Эти два стихотворения вошли в сборник «Второй перевал», вышедший в 1962 г. Всего при жизни Самойлова увидело свет 11 сборников лирико-философских стихов и фундаментальный литературоведческий труд «Русская рифма», который потом в разные годы дважды переиздавался. Стихи Самойлова переведены на многие европейские языки. В 1988 г. он получает Государственную премию СССР.
Поэзия Самойлова – о военных годах, о современном поколении, о целях искусства, о поэзии и, конечно, о любви. В год окончания войны двадцатипятилетний Самойлов написал в дневнике: «…Влюбленность – это жажда любви, постоянный и непрочный вымысел; вторжение реальности разрушает его. Как только приземленные детали преодолены, начинается любовь, настоящее чувство. Она берет любимого человека как материал и творит из него нечто высшее».
Поэт Инна Гофф однажды сказала: «У поэтов стихи, как дети, рождаются от женщин». В течение всей своей жизни Самойлов ощущал эту свойственную настоящим художникам способность смотреть на объект своего чувства влюбленными глазами, и для него совершенно неважно, какими этот объект видят другие люди:
Говорят, Беатриче была горожанка,
Некрасивая, толстая, злая.
Но упала любовь на сурового Данта,
Как на камень серьга золотая.
Он ее подобрал. И рассматривал
долго,
И смотрел, и держал на ладони.
И забрал навсегда.

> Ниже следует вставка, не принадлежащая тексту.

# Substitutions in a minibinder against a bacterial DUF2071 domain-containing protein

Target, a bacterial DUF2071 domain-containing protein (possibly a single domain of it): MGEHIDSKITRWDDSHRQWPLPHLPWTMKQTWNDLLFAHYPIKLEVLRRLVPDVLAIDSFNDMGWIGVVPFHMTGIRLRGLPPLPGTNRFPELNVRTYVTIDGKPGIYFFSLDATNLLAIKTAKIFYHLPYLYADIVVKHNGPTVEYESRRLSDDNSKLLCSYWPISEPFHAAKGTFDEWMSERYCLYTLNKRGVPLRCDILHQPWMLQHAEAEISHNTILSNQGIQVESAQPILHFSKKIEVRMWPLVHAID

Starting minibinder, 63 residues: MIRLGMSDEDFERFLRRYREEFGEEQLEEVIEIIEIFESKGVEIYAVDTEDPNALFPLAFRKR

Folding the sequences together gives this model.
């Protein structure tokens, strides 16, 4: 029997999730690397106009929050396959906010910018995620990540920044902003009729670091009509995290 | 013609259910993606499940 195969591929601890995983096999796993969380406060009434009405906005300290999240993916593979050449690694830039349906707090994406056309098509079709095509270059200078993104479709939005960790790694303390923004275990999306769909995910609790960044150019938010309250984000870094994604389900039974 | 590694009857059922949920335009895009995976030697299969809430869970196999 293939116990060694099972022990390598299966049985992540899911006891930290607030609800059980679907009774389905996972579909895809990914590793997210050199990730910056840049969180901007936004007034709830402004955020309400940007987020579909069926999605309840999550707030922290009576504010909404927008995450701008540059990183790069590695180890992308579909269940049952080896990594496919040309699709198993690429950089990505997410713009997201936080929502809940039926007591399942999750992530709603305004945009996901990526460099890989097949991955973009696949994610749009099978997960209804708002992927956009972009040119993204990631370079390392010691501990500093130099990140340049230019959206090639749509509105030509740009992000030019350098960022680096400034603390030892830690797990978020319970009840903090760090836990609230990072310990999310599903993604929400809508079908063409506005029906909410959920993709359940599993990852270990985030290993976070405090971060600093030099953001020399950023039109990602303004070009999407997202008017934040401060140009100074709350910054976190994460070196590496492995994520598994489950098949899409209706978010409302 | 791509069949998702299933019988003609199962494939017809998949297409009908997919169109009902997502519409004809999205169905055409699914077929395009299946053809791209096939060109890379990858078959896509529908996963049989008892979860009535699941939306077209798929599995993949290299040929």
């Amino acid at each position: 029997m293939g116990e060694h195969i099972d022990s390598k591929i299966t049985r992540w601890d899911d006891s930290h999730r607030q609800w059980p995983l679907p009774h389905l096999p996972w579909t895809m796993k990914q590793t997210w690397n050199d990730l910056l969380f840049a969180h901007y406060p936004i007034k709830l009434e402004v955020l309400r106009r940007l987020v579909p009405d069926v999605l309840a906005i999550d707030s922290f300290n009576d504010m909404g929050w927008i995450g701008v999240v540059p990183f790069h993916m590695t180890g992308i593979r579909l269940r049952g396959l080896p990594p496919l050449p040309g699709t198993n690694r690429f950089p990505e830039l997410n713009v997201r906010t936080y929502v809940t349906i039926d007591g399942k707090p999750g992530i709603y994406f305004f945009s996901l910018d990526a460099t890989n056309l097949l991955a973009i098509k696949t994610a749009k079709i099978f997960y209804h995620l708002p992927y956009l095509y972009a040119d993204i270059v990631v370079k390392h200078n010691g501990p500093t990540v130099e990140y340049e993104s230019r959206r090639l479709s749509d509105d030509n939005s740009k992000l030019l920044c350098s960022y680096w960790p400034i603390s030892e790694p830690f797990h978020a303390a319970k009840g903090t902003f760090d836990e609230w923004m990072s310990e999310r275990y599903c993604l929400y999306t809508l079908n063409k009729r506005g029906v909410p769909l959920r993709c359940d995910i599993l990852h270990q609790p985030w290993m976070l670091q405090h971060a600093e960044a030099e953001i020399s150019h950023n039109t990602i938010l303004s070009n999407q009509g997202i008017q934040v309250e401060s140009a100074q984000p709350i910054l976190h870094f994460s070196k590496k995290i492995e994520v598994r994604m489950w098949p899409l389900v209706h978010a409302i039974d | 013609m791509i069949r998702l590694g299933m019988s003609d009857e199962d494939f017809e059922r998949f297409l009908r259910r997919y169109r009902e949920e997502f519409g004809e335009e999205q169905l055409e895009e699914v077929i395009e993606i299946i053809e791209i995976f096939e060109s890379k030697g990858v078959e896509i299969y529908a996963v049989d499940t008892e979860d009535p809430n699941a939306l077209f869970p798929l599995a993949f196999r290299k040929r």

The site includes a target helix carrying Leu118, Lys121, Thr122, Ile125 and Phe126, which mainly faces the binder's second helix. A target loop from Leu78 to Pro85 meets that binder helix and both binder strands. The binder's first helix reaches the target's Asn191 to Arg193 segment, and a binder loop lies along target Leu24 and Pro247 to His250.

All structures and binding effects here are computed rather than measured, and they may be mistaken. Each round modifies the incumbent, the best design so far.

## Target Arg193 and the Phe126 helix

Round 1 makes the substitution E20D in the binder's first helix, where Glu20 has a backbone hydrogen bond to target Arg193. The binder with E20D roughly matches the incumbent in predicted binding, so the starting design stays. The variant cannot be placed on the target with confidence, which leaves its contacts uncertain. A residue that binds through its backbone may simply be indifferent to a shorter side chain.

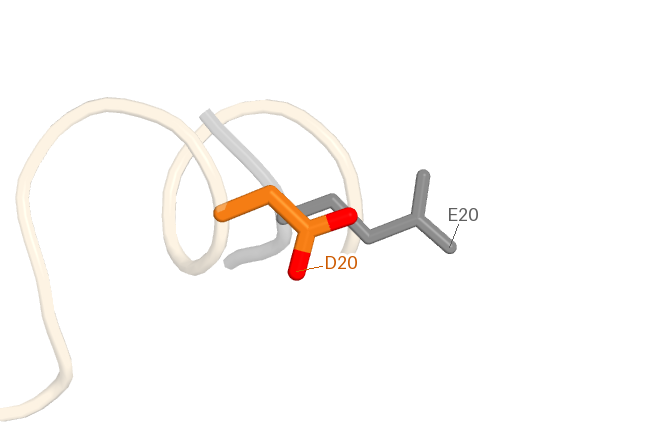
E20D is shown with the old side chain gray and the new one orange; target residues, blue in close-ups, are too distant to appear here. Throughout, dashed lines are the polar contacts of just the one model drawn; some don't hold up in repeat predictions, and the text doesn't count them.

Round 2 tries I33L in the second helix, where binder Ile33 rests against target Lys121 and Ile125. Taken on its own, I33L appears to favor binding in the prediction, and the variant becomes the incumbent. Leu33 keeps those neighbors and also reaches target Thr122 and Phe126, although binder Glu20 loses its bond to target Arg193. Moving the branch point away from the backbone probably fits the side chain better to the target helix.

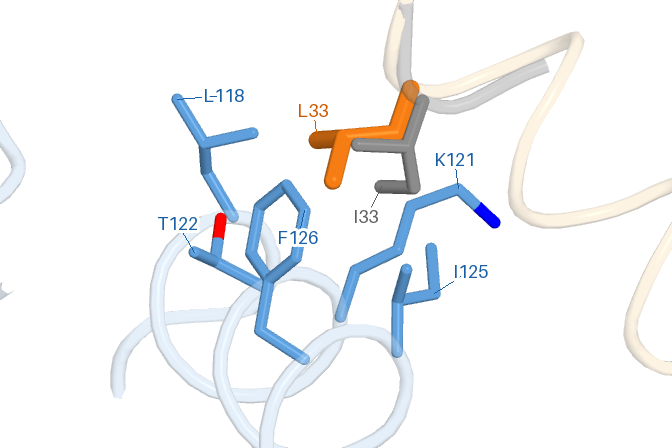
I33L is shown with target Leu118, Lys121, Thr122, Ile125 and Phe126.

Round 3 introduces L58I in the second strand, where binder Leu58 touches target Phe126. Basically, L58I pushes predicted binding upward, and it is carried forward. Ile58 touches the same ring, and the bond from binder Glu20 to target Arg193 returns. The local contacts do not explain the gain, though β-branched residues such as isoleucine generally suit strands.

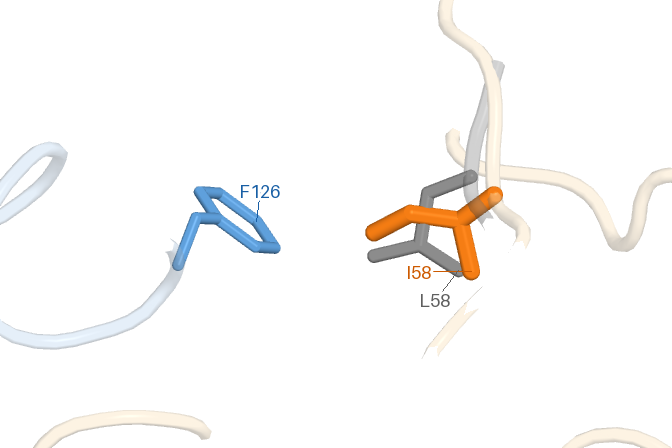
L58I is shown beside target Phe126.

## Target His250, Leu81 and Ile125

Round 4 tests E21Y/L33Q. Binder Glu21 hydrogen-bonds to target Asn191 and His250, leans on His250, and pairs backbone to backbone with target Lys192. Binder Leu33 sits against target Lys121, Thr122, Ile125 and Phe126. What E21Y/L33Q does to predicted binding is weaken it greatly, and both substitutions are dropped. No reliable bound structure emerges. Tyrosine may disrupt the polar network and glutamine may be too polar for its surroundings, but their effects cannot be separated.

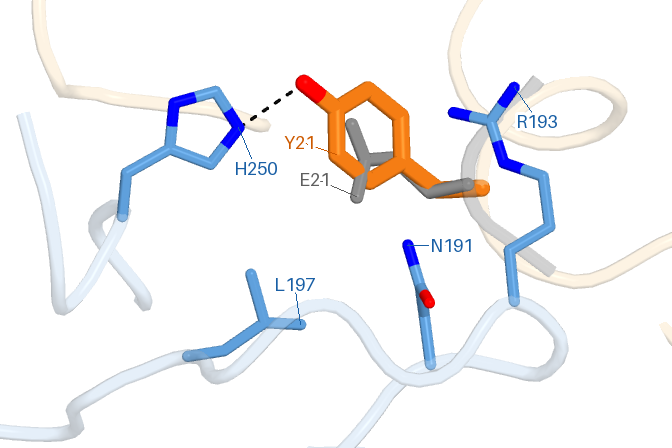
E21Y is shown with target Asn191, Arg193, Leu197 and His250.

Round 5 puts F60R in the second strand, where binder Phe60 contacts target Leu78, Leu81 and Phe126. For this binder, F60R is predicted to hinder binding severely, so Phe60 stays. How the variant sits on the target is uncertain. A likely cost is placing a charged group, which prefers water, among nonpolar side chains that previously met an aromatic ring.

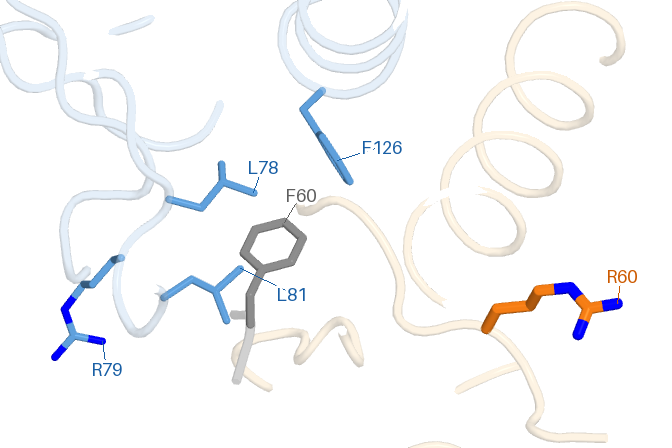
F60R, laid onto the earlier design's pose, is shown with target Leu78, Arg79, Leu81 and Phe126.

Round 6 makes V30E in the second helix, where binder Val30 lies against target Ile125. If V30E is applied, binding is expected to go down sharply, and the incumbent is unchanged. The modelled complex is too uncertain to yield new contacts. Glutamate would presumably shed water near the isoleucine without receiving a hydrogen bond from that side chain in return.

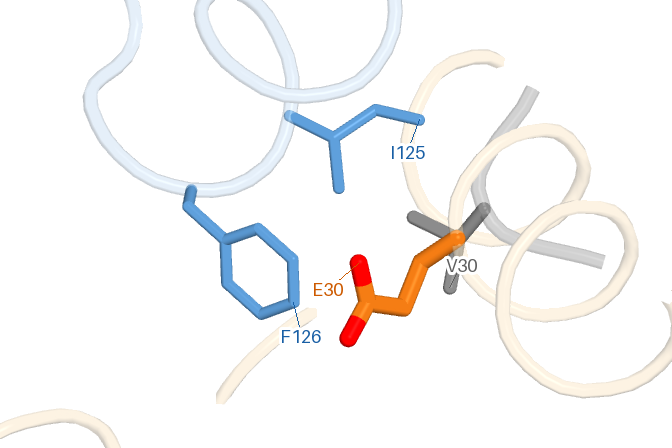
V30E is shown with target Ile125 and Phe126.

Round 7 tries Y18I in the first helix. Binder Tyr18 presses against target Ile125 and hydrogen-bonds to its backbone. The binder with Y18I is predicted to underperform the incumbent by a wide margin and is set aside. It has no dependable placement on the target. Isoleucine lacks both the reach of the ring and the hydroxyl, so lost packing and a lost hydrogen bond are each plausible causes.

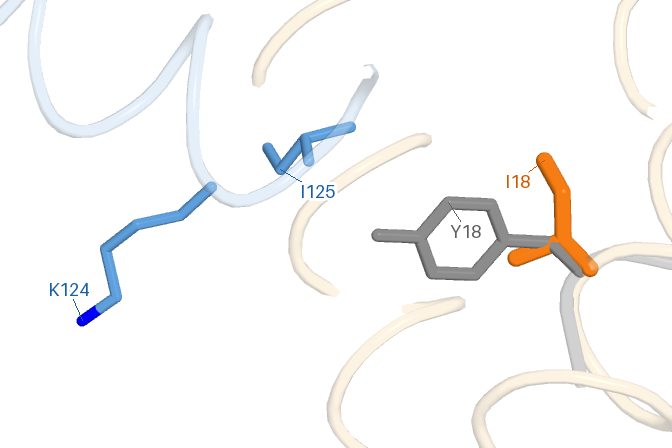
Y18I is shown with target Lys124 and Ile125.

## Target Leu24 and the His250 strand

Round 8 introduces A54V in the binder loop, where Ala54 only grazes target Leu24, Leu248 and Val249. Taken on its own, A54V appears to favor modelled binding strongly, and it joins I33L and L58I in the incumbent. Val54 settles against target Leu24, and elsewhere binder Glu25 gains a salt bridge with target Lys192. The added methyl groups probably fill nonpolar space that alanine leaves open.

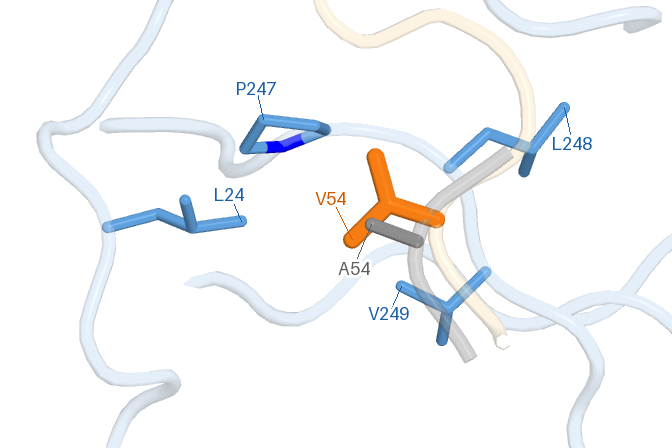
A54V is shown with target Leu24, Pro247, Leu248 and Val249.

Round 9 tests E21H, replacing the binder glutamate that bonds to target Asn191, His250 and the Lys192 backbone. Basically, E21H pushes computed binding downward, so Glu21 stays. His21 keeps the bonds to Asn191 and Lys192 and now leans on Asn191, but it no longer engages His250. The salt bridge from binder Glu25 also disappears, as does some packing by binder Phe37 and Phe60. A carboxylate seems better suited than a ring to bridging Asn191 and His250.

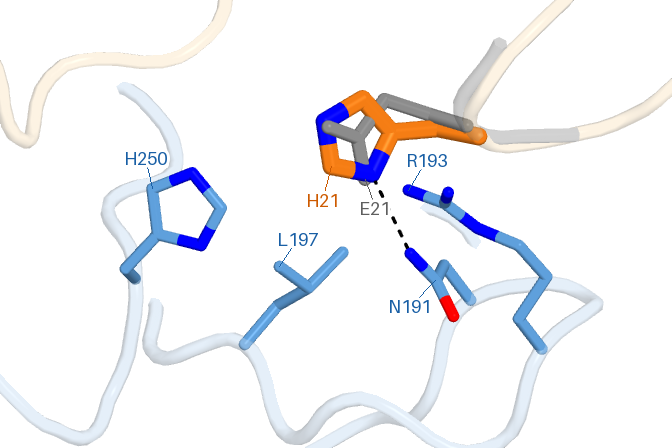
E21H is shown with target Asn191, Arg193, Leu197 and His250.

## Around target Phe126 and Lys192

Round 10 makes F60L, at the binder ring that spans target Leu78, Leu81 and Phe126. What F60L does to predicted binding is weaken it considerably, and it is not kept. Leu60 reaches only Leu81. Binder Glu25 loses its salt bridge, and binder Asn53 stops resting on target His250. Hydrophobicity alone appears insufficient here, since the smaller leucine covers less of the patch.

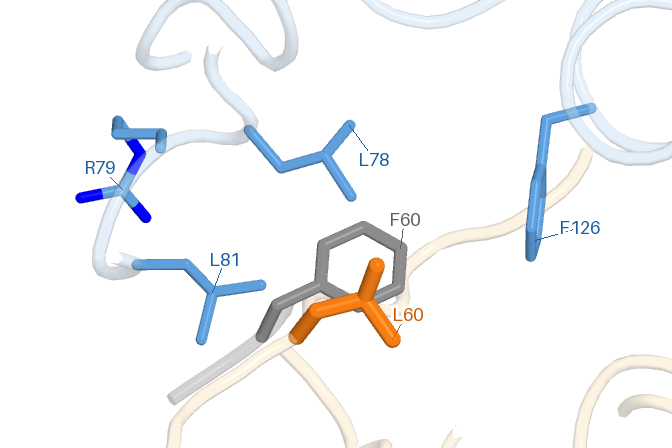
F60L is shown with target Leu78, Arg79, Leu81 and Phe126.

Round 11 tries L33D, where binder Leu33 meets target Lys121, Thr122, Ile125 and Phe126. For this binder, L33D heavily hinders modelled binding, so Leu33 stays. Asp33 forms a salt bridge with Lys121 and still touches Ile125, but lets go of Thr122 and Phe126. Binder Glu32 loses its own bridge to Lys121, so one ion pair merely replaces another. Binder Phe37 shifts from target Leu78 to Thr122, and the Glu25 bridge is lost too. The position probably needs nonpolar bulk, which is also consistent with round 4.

И запел
от восторга
О своей некрасивой мадонне.
А она, несмотря на свою неученость,
Вдруг расслышала в кухонном гаме
Тайный зов. И узнала свою
обреченность.
И надела набор с жемчугами.
И, свою обреченность почувствовав
скромно,
Хорошела, худела, бледнела,
Обрела розоватую матовость, словно
Мертвый жемчуг близ теплого тела.
Он же издали сетовал на безответность
И не знал, озаренный веками,
Каково было ей, обреченной
на вечность,
Спорить в лавочках с зеленщиками.
В шумном доме орали драчливые
дети,
Слуги бегали, хлопали двери.
Но они были двое. Не нужен был
третий
Этой женщине и Алигьери.
Как всякий большой поэт, Самойлов прекрасно понимал (а еще больше, видимо, чувствовал), как мощно могут воздействовать на человека настоящие стихи:
Я написал стихи о нелюбви –
И ты меня немедля разлюбила.
Неужто есть в стихах такая сила,
Что разгоняет в море корабли?
Неужто без руля и без ветрил
Мы будем врозь блуждать по морю ночью?
Не верь тому, что я наговорил,
И я тебе иное напророчу.
Известные слова из гетевского «Фауста» «Остановись, мгновенье! Ты прекрасно!» Самойлов использует, на первый взгляд, приземленно, но на самом деле трогательно и возвышенно:
Пахло соломой в сарае,
Тело – травою и ветром,
Губы – лесной земляникой,
Волосы – яблоней дикой.
Были на раннем рассвете
Легкие, свежие грозы.
Мы просыпались. И снова
Сном забывались, как дети.
Утром она убегала,
Заспанная и босая,
С крупных ромашек сбивая
Юбкой раскосые капли.
Да! Уже было однажды
Сказано: остановиться!
Сказано: остановиться!
Остановиться мгновенью!
Любовь для Самойлова – не только величайшее из чувств, не только насущная потребность, но и спасение от любых жизненных невзгод, источник надежды и оптимизма. Не случайно жажда любви, стремление к ней автор сделал пятикратным рефреном своего замечательного стихотворения:
Когда уже надежды нет
И опостылел белый свет,
И невозможно жить с людьми,
О, Господи, подай любви!
Когда нет солнца в небесах
И птицы не поют в лесах,
И в синем море нет ладьи,
О, Господи, подай любви!
Когда почти что свет угас
И близится последний час,
Душа, в порыве воззови:
О, Господи, подай любви!
Когда уже лежишь на дне,
Не мысля о грядущем дне,
Но что-то теплится в крови,
О, Господи, подай любви!
Когда уже надежды нет
И опостылел белый свет,
И невозможно жить с людьми,
И в синем море нет ладьи,
Душа, в порыве воззови:
О, Господи, подай любви!
Однажды в воспоминаниях композитора Микаэла Таривердиева я прочитал: «При работе над музыкой к фильму «Ольга Сергеевна» мне нужно было написать песню о войне. 9 мая со съемочной группой поехал к Большому театру, где в этот день обычно встречаются фронтовики, видел этих людей с плакатами «Ищу сына» или «Я такой-то из такого-то полка», их лица, слезы на глазах. Под огромным впечатлением приехал домой, стал рыться в стихах, нашел стихотворение Самойлова «Память» и практически сразу написал на него песню-балладу – как раз то, что было нужно для фильма.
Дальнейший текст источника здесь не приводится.